TASK DATA Start Marker
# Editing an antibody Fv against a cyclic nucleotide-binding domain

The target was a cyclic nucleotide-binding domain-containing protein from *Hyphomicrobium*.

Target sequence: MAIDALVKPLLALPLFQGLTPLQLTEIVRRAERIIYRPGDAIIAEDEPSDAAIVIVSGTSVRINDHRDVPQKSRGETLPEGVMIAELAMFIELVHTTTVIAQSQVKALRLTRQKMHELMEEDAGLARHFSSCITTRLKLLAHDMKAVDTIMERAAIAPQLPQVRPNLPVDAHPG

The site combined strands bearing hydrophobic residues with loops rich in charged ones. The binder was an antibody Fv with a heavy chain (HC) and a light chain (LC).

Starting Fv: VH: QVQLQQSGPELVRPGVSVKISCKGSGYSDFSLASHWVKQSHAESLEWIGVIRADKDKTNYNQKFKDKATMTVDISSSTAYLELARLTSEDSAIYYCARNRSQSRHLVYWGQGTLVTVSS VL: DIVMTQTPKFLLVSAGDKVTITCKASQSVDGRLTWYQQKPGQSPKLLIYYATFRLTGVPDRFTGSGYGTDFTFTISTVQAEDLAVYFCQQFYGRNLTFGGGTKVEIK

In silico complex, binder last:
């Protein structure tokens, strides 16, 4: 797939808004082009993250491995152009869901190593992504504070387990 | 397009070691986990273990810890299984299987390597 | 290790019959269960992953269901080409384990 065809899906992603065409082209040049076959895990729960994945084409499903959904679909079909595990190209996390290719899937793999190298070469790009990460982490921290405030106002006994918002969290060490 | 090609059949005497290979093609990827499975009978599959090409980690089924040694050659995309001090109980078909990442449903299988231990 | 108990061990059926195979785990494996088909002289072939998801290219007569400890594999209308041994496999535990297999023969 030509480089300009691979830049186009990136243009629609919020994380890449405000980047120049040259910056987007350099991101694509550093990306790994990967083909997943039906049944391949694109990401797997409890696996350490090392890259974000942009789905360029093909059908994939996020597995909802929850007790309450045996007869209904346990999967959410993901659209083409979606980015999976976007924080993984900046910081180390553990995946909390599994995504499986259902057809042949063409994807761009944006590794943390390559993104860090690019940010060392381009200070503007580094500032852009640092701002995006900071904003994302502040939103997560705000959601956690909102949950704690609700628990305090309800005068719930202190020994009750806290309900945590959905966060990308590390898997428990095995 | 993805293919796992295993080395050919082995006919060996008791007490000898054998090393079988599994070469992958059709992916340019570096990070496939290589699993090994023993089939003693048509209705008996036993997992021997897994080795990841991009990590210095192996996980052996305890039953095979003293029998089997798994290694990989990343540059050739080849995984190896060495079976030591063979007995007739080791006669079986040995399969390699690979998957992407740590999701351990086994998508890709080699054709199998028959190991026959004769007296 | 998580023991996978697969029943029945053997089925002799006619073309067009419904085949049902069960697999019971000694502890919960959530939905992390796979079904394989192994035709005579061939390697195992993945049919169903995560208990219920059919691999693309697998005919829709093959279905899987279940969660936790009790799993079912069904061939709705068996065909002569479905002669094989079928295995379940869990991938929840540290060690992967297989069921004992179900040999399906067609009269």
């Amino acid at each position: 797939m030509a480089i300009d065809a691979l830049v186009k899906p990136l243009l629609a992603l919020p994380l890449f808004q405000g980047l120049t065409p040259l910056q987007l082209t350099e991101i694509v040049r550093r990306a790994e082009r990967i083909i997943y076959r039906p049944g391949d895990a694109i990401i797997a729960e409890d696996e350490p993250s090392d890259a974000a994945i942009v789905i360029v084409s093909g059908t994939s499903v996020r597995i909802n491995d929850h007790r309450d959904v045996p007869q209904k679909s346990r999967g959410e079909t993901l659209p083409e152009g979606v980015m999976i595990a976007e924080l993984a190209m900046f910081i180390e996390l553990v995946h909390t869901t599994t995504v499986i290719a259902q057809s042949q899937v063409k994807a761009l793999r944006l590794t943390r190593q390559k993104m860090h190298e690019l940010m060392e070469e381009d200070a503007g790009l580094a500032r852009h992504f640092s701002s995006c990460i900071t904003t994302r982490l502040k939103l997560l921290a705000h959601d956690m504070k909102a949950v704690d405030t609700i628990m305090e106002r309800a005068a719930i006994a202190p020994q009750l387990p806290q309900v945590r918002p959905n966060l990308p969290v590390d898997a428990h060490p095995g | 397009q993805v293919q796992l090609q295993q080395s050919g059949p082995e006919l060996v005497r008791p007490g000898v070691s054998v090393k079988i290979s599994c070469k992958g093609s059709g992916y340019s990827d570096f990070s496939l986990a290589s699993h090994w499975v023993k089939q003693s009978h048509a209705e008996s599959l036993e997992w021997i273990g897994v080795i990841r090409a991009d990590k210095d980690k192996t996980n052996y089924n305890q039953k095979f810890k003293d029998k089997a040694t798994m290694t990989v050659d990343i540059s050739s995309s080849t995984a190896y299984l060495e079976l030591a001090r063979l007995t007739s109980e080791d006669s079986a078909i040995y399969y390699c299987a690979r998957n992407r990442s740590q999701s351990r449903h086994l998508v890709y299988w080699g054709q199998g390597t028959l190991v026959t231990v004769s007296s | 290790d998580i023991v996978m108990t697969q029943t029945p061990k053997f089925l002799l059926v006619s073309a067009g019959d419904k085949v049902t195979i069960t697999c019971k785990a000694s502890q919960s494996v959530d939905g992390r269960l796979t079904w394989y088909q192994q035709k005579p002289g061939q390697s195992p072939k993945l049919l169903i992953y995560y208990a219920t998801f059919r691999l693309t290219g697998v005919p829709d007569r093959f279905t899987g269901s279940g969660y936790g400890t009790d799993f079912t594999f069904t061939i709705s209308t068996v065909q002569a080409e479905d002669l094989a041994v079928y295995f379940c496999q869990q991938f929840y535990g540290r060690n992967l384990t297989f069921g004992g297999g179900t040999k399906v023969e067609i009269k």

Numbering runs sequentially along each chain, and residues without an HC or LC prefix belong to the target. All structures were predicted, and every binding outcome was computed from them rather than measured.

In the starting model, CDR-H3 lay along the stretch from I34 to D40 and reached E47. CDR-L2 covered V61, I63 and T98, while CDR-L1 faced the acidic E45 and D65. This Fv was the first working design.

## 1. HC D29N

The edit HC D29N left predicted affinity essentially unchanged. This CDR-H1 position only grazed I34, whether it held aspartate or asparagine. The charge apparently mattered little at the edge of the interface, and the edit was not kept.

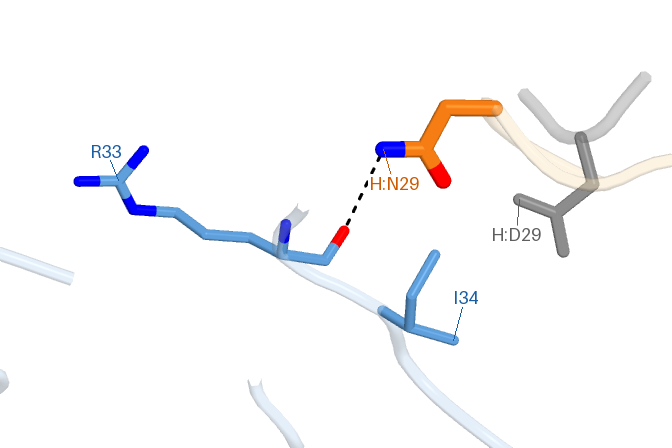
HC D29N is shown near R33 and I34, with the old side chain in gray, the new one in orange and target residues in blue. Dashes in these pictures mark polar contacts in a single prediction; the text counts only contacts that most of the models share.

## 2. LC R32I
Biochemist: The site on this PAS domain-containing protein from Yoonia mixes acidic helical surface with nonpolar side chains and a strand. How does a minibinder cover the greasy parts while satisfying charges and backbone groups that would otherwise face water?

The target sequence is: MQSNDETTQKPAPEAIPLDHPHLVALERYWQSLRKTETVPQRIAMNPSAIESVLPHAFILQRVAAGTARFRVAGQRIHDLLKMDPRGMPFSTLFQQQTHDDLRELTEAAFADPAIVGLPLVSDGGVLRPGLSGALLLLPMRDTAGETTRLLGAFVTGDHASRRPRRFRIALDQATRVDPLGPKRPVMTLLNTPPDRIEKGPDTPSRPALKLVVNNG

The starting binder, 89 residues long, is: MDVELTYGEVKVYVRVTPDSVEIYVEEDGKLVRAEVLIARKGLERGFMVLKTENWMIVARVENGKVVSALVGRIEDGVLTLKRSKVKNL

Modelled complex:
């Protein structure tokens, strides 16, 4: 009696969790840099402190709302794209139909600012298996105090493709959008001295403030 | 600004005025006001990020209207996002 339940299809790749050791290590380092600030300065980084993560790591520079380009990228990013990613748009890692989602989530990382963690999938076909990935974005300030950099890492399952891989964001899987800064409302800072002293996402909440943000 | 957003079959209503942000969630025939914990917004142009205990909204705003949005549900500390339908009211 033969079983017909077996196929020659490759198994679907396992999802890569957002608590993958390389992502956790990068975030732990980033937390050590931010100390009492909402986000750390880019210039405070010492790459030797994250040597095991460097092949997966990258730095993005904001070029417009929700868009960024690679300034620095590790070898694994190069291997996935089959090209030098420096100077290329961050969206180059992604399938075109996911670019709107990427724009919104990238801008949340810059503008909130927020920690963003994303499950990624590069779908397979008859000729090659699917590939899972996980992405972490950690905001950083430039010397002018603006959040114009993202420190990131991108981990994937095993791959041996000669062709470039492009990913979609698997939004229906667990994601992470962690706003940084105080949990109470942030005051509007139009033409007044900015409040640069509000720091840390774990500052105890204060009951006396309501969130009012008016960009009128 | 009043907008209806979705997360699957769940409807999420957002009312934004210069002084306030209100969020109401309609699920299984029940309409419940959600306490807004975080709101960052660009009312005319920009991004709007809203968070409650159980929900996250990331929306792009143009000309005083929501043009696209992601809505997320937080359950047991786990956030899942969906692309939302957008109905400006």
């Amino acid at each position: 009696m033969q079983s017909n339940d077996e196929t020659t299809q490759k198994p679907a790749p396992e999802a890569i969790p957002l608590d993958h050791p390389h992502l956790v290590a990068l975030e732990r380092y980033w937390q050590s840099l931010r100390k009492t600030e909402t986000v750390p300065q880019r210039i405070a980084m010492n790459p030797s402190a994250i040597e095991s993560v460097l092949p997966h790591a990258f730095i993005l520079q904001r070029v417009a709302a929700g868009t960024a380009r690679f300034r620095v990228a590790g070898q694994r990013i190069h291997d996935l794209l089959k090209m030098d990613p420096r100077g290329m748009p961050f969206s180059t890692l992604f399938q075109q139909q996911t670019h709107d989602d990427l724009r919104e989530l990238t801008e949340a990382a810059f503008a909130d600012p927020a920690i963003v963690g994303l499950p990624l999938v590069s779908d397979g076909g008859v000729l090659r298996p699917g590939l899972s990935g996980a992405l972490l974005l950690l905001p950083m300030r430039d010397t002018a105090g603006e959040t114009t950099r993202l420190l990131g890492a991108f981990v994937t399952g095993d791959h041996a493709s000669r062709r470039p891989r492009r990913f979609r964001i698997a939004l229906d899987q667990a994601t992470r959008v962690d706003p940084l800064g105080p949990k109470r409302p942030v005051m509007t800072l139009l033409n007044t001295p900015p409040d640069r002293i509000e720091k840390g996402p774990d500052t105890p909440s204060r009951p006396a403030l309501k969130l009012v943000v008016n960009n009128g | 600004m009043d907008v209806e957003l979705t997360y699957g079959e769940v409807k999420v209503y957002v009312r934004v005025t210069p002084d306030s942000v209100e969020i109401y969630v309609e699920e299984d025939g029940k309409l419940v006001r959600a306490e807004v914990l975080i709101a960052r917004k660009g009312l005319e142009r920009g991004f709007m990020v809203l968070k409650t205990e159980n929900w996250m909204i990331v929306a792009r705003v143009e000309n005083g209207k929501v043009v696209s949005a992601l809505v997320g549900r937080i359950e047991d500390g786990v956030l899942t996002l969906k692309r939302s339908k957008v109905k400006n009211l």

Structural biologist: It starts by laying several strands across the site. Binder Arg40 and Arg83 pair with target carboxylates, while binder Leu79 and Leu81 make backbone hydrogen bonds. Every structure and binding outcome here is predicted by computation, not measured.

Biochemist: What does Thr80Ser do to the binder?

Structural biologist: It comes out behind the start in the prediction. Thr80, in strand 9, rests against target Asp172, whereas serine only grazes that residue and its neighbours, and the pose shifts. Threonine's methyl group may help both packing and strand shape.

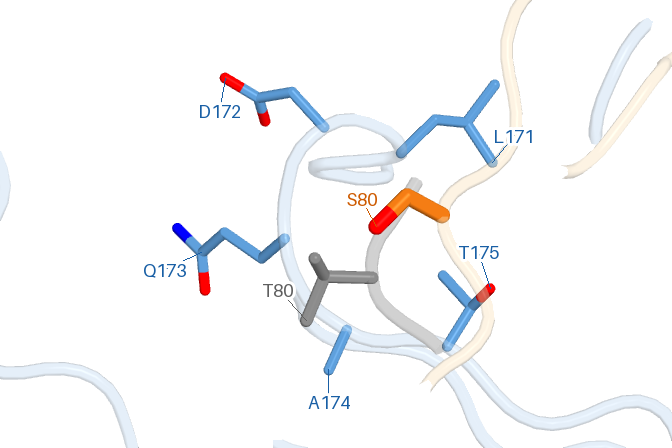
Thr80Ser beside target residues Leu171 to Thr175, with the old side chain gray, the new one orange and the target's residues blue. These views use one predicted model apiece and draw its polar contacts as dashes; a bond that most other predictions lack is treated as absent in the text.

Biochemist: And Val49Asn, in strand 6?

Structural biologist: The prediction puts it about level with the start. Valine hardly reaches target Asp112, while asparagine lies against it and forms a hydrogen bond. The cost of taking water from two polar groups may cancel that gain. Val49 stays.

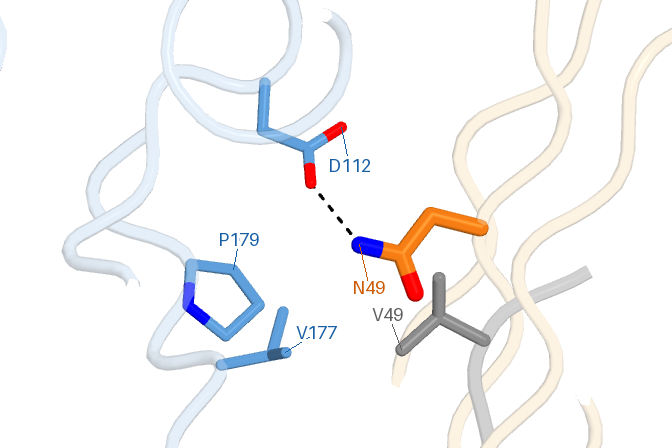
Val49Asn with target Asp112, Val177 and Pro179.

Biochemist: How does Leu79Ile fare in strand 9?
TASK DATA End Marker
The response must hold only the lines above from the line with "The target was" through the line with "In silico complex, binder", each copied exactly, both ends kept.

## EXPECTED OUTPUT
The target was a cyclic nucleotide-binding domain-containing protein from *Hyphomicrobium*.

Target sequence: MAIDALVKPLLALPLFQGLTPLQLTEIVRRAERIIYRPGDAIIAEDEPSDAAIVIVSGTSVRINDHRDVPQKSRGETLPEGVMIAELAMFIELVHTTTVIAQSQVKALRLTRQKMHELMEEDAGLARHFSSCITTRLKLLAHDMKAVDTIMERAAIAPQLPQVRPNLPVDAHPG

The site combined strands bearing hydrophobic residues with loops rich in charged ones. The binder was an antibody Fv with a heavy chain (HC) and a light chain (LC).

Starting Fv: VH: QVQLQQSGPELVRPGVSVKISCKGSGYSDFSLASHWVKQSHAESLEWIGVIRADKDKTNYNQKFKDKATMTVDISSSTAYLELARLTSEDSAIYYCARNRSQSRHLVYWGQGTLVTVSS VL: DIVMTQTPKFLLVSAGDKVTITCKASQSVDGRLTWYQQKPGQSPKLLIYYATFRLTGVPDRFTGSGYGTDFTFTISTVQAEDLAVYFCQQFYGRNLTFGGGTKVEIK

In silico complex, binder last:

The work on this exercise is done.